I'm curious to the reasoning behind moving a bunch of standard library stuff to external packages, listed at the end of the blog post. Faster compiling? Smaller executables? Faster development for each now separate package?
I don't know the specific motivation here but in general it's for package development to not be tied to the language release. People also generally have different backwards compatibility expectations for the stdlib vs a regular library and that constrains the development of the package. In Python the meme is that stdlib is where packages go to die. Not all large stdlib languages feel that way. Clojure, for example, has a pretty sizeable stdlib while being code frozen without a lot of demand for change. In general, however, language developers prefer not having things in stdlib.
I saw that list, and figured that they were distancing themselves from obsolete encryption (MD5 & SHA-1), as well as remove database management from their scope (which seems like the right move, IMO).
It seems like maybe there are some new features that weren't in the previous release candidate? I don't remember default values for objects being a thing. Maybe just me though?
That is a new and welcome change, in my opinion. I have a bit of experience with Nim and when you defined a type (object), you couldn't define default values. The workaround was making or overloading a new() function with default values instead.
Oh, yeah, don't get me wrong, I like the change. I just figured the difference between a release candidate and the actual release would just be bug fixes and such.

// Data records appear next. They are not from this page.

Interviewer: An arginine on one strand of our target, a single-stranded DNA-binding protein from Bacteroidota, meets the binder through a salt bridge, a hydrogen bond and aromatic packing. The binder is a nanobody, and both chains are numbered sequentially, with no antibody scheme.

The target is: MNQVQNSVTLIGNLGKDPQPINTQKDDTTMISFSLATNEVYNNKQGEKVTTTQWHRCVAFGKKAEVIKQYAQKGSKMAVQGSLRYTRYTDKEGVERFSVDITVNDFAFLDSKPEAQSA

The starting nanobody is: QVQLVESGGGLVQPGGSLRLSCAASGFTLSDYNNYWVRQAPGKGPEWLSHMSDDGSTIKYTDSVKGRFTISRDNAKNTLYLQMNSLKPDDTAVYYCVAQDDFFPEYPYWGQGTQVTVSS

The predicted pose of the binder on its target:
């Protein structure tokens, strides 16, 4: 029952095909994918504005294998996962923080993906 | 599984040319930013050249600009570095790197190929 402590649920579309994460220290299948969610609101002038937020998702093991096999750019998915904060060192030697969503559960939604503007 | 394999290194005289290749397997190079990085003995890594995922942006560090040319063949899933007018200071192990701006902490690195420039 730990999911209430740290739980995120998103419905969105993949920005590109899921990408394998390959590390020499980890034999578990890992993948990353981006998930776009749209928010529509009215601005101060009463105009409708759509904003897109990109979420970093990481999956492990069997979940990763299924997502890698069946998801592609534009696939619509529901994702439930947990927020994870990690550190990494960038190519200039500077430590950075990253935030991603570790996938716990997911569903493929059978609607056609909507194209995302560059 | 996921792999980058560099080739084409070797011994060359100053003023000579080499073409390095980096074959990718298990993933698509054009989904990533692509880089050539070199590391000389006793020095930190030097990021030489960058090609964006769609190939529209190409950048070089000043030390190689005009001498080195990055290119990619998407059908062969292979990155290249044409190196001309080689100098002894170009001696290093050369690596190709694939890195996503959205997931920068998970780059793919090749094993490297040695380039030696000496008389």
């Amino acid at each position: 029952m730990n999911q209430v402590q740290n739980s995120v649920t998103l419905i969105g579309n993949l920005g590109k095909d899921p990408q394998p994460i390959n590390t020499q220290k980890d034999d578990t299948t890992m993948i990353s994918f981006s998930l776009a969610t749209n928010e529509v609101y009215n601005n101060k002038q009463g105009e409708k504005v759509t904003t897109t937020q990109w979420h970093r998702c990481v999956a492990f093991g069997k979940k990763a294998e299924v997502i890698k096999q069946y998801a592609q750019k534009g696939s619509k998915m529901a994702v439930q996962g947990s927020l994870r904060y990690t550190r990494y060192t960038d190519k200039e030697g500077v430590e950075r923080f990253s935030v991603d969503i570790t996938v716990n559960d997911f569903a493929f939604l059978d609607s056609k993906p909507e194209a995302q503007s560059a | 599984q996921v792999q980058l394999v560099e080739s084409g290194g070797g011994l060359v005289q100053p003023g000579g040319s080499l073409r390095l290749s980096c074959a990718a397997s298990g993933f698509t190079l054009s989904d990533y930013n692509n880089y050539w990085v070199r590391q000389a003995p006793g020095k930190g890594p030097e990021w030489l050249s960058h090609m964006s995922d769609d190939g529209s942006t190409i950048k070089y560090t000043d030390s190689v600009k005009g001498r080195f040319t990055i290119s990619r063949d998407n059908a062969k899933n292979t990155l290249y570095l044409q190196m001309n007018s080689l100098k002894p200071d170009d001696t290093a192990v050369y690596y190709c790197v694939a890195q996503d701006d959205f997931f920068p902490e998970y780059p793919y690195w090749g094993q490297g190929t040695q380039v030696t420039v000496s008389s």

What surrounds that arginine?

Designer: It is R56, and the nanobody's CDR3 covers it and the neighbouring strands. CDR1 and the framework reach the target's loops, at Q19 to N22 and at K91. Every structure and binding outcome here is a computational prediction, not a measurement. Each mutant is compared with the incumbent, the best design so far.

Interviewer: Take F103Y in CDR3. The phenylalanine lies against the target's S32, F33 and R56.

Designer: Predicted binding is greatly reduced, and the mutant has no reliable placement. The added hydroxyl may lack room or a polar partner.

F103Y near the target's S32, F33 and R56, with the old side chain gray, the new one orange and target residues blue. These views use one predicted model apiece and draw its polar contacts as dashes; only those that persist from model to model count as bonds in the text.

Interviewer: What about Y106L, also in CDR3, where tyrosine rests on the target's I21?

I want to love Nim but during my trial run with it. It was a pain in the ass to get set up on my Mac in a way that I could use it easily ie as a repl for quick and dirty prototyping and learning
No issue setting up Nim itself (and I realize my complaint is not fault to Nim itself) but it would be great if this complimentary jupyter kernel for Nim would work on MacOS... Hasn't been maintained in a while: https://github.com/stisa/jupyternim/issues/38
Would be very useful for my workflow as someone who wants to explore Nim for data science-y type tasks.